### Aim of the exercise:
Below are some records. Set down exactly the line holding "Asparagine in place of binder" and every later line through the end, omitting the pictures.

(Collected data)

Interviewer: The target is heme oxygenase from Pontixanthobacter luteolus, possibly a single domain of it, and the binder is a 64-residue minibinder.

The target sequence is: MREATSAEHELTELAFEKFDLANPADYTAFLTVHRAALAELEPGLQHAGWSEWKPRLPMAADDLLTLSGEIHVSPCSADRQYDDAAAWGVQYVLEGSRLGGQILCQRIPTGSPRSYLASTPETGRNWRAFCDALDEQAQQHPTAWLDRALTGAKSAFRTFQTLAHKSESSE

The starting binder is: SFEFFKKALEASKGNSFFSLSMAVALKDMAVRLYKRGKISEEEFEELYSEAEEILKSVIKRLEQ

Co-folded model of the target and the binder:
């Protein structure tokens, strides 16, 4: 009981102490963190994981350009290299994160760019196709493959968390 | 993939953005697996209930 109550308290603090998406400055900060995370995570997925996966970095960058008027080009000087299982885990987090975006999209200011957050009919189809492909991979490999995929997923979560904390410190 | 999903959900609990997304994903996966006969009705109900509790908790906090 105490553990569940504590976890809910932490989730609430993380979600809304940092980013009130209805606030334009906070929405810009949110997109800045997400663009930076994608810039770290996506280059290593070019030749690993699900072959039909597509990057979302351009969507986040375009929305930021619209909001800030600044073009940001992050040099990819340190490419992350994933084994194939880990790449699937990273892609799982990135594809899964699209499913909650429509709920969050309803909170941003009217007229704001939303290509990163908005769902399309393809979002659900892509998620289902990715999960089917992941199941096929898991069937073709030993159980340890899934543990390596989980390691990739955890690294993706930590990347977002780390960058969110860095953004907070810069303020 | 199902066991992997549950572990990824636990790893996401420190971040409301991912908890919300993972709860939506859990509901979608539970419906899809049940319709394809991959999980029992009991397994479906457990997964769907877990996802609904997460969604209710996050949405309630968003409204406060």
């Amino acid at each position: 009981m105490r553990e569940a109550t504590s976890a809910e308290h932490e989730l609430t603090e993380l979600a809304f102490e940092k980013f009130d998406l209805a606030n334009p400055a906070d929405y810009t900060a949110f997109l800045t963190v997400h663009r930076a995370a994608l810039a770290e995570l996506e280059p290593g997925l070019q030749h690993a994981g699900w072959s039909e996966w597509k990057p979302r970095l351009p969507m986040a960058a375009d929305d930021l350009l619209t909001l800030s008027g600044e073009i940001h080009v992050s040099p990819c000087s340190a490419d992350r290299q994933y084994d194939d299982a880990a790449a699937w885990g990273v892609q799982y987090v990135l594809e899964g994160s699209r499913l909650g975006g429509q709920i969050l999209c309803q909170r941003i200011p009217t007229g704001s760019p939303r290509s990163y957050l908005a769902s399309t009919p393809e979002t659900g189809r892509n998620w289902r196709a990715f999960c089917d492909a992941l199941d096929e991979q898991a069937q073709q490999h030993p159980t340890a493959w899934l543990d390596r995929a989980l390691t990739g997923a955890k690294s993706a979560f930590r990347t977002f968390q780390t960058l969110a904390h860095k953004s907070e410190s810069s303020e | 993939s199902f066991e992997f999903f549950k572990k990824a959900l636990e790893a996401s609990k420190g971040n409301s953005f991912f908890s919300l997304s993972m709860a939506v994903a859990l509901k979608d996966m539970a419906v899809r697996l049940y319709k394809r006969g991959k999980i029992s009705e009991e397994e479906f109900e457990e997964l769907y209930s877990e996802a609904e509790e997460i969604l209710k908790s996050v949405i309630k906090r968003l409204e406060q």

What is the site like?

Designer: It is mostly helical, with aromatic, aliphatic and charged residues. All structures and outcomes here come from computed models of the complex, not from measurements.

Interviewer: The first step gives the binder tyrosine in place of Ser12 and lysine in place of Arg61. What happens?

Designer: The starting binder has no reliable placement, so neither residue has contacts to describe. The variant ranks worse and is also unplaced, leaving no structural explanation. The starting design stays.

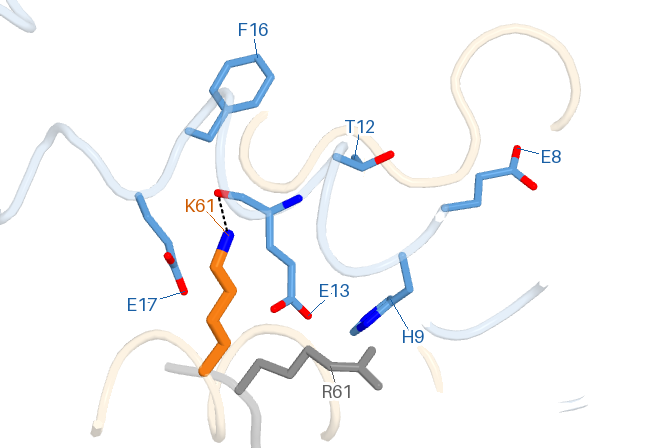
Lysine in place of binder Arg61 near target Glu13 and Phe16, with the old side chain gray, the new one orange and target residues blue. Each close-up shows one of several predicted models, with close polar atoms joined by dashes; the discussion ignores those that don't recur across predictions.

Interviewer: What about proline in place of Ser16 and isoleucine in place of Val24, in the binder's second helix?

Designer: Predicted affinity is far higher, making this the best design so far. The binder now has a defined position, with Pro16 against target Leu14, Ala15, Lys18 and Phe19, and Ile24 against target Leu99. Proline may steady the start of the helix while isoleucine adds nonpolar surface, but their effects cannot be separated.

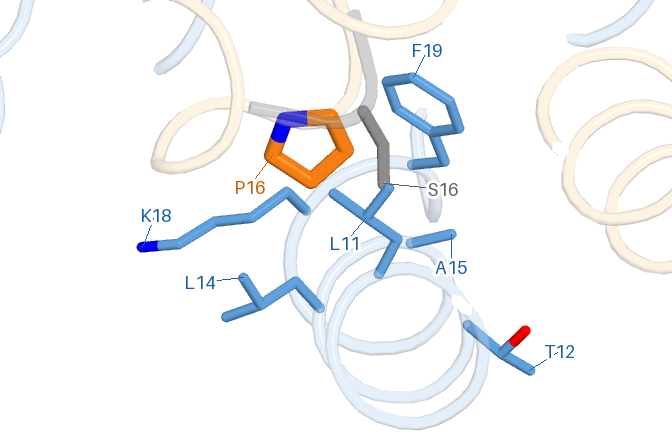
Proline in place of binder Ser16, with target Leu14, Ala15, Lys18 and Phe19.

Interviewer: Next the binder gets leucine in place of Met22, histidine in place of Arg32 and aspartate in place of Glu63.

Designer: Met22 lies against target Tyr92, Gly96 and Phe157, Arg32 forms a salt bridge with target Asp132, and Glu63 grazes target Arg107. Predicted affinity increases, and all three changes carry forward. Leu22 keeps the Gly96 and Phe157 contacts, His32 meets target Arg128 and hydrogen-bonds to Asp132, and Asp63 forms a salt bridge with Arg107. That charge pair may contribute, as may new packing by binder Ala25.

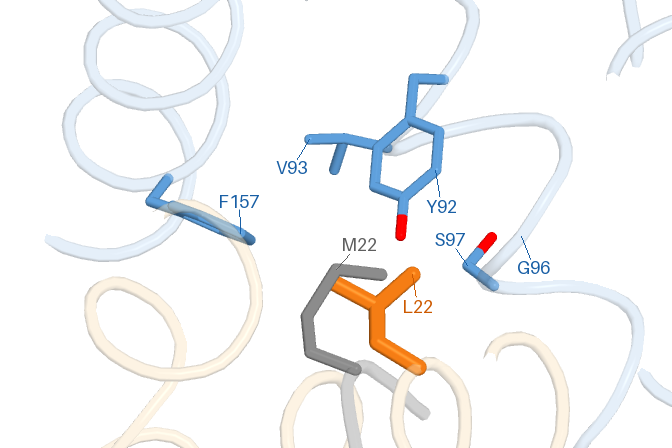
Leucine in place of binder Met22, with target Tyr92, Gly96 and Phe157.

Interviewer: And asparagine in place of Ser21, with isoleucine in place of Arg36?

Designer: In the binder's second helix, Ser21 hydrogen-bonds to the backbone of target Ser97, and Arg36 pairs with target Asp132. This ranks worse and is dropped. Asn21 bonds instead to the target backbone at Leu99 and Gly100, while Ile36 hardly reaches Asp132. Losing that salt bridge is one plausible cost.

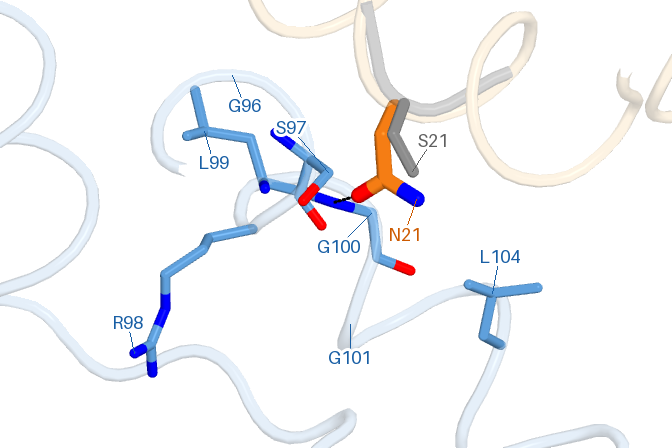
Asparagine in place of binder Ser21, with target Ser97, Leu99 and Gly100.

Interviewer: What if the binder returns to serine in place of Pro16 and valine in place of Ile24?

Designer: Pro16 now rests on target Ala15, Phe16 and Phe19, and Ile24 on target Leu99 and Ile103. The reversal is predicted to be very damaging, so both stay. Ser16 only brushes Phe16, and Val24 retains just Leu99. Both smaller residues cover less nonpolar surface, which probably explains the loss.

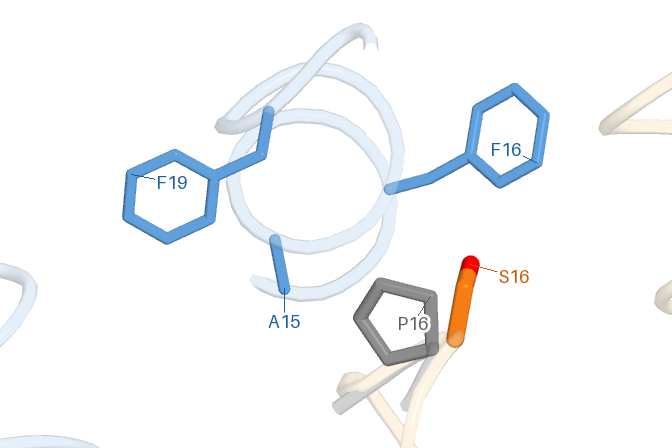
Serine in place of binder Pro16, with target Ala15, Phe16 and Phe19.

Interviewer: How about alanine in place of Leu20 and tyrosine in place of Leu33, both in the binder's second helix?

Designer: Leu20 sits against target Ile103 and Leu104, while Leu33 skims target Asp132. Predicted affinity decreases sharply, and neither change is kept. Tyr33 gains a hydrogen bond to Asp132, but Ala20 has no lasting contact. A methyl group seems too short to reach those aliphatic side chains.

### Task result:
Asparagine in place of binder Ser21, with target Ser97, Leu99 and Gly100.

Interviewer: What if the binder returns to serine in place of Pro16 and valine in place of Ile24?

Designer: Pro16 now rests on target Ala15, Phe16 and Phe19, and Ile24 on target Leu99 and Ile103. The reversal is predicted to be very damaging, so both stay. Ser16 only brushes Phe16, and Val24 retains just Leu99. Both smaller residues cover less nonpolar surface, which probably explains the loss.

Serine in place of binder Pro16, with target Ala15, Phe16 and Phe19.

Interviewer: How about alanine in place of Leu20 and tyrosine in place of Leu33, both in the binder's second helix?

Designer: Leu20 sits against target Ile103 and Leu104, while Leu33 skims target Asp132. Predicted affinity decreases sharply, and neither change is kept. Tyr33 gains a hydrogen bond to Asp132, but Ala20 has no lasting contact. A methyl group seems too short to reach those aliphatic side chains.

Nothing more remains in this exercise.